Тетка впорхнула в гостиную, пробежала вдоль стульев и села у лакированного столика, картинно изогнув шею.
— Ну? — сказала она вместо приветствия и усмехнулась.
— Я давно не получал известий из дому, — промолвил вежливо Никита, стараясь не смотреть на Ирину Ильиничну, чтобы не выдать своей неприязни.
— Понятно. Я знаю, почему вы не получаете известий. Я вас предупреждала об этом несколько месяцев назад. У князя родился сын. Намедни я не приняла вас, дала понять, что нам не надо видеться. Какие мы родственники, право?
— У князя родился сын? — Никита не мог сдержать улыбки.
— Не понимаю, чему вы радуетесь? — Ирина Ильинична встала, давая понять, что прием окончен.

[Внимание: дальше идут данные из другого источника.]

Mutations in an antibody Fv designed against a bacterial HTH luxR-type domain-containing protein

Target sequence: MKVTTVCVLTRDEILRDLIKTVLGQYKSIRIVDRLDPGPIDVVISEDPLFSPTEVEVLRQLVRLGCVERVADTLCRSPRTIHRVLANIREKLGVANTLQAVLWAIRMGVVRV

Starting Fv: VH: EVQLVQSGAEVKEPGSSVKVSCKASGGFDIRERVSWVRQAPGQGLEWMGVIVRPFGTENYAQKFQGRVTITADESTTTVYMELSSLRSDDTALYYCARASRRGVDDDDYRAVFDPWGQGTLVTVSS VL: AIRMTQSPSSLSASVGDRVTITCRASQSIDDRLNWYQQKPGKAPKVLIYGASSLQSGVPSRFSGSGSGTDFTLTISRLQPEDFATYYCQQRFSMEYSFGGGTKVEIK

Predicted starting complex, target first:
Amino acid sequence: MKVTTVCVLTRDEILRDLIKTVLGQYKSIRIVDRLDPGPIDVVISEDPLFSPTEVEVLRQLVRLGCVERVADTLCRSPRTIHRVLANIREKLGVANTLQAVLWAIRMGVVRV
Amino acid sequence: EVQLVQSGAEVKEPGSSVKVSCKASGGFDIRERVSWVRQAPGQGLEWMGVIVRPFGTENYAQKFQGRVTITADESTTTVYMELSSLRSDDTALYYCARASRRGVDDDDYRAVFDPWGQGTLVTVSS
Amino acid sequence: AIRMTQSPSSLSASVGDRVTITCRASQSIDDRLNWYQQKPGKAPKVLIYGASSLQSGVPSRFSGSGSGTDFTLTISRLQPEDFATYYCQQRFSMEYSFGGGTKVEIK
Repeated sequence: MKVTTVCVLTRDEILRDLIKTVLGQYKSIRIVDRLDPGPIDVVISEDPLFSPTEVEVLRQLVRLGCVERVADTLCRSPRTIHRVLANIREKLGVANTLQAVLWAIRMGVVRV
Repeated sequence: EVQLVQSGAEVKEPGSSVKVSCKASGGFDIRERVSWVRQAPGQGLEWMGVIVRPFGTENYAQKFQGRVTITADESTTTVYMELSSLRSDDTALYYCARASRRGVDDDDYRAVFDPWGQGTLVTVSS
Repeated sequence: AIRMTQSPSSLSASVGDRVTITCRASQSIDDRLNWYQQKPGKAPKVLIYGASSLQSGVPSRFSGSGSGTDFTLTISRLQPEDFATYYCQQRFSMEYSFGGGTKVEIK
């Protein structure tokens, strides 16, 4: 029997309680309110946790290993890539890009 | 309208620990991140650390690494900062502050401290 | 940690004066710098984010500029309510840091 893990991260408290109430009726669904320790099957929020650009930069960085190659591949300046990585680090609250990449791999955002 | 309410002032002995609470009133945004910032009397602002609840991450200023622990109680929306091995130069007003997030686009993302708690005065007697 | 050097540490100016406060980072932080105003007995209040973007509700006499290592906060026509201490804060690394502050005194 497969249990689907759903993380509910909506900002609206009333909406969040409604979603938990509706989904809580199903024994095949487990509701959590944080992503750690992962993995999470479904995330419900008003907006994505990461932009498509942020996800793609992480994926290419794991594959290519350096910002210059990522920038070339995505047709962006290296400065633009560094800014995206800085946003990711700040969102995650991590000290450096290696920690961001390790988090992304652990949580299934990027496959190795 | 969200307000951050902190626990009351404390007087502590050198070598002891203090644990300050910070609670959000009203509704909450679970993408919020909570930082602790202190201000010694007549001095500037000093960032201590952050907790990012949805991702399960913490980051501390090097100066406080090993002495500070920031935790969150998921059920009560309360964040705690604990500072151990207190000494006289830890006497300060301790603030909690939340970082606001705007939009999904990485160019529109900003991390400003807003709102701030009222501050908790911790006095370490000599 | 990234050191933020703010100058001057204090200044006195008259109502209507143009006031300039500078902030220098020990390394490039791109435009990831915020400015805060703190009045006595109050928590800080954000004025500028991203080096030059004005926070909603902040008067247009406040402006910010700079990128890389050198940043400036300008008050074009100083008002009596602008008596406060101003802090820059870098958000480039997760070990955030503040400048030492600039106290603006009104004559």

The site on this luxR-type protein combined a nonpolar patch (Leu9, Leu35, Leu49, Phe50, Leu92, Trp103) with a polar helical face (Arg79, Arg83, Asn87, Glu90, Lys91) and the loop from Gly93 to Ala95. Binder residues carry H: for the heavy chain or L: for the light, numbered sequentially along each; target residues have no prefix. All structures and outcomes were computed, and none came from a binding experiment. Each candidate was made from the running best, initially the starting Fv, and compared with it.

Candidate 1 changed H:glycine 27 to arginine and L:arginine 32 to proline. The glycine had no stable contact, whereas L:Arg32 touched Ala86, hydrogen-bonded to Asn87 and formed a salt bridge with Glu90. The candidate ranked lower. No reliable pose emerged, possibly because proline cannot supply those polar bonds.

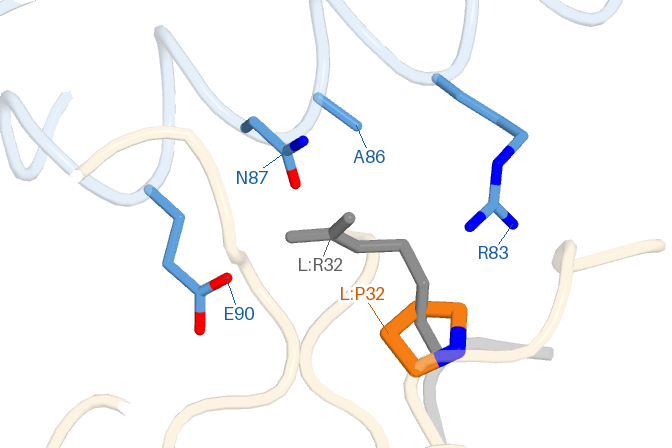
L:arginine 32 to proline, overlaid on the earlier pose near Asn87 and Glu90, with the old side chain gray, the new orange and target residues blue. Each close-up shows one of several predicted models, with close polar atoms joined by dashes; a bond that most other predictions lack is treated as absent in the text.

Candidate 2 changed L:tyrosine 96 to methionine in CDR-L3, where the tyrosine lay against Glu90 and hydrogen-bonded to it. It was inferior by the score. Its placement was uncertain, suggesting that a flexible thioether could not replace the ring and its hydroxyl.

— За что вы так ненавидите отца? — спросил он и тут же пожалел об этом. Лицо княгини вспыхнуло, плечи вскинулись, и мантилья упала на пол. В руке ее нервно задрожал непонятно откуда появившийся веер.
— А вы смелый молодой человек! О таких вещах не принято спрашивать. Не я его ненавижу. Он меня знать не желает. — Она подошла к поставцу, взяла с полки расписной флакон и долго нюхала его, томно прикрыв глаза.
«Ну и притвора, моя тетушка», — подумал Никита. Решив, что уже прилично показать себя успокоенной, Ирина Ильинична обернулась и, светски улыбнувшись, спросила:
— Вы, верно, без денег? Никита усмехнулся такой заботе.
— Розовая эссенция, — продолжала тетушка, — та, которую приготовил ваш Гаврила, очень хороша. Уступите его мне. Я хорошо заплачу. Теперь вам не к лицу такая роскошь, как камердинер.
— Я не торгую людьми, сударыня, — сказал Никита и, не простившись, вышел.
Иль страшилище ливийских скал, львица,
Иль Сциллы лающей поганое брюхо
Тебя родило с каменным и злым сердцем?
Нет, она не львица. Она стареющая, озлобленная, раскрашенная помадой и румянами маска.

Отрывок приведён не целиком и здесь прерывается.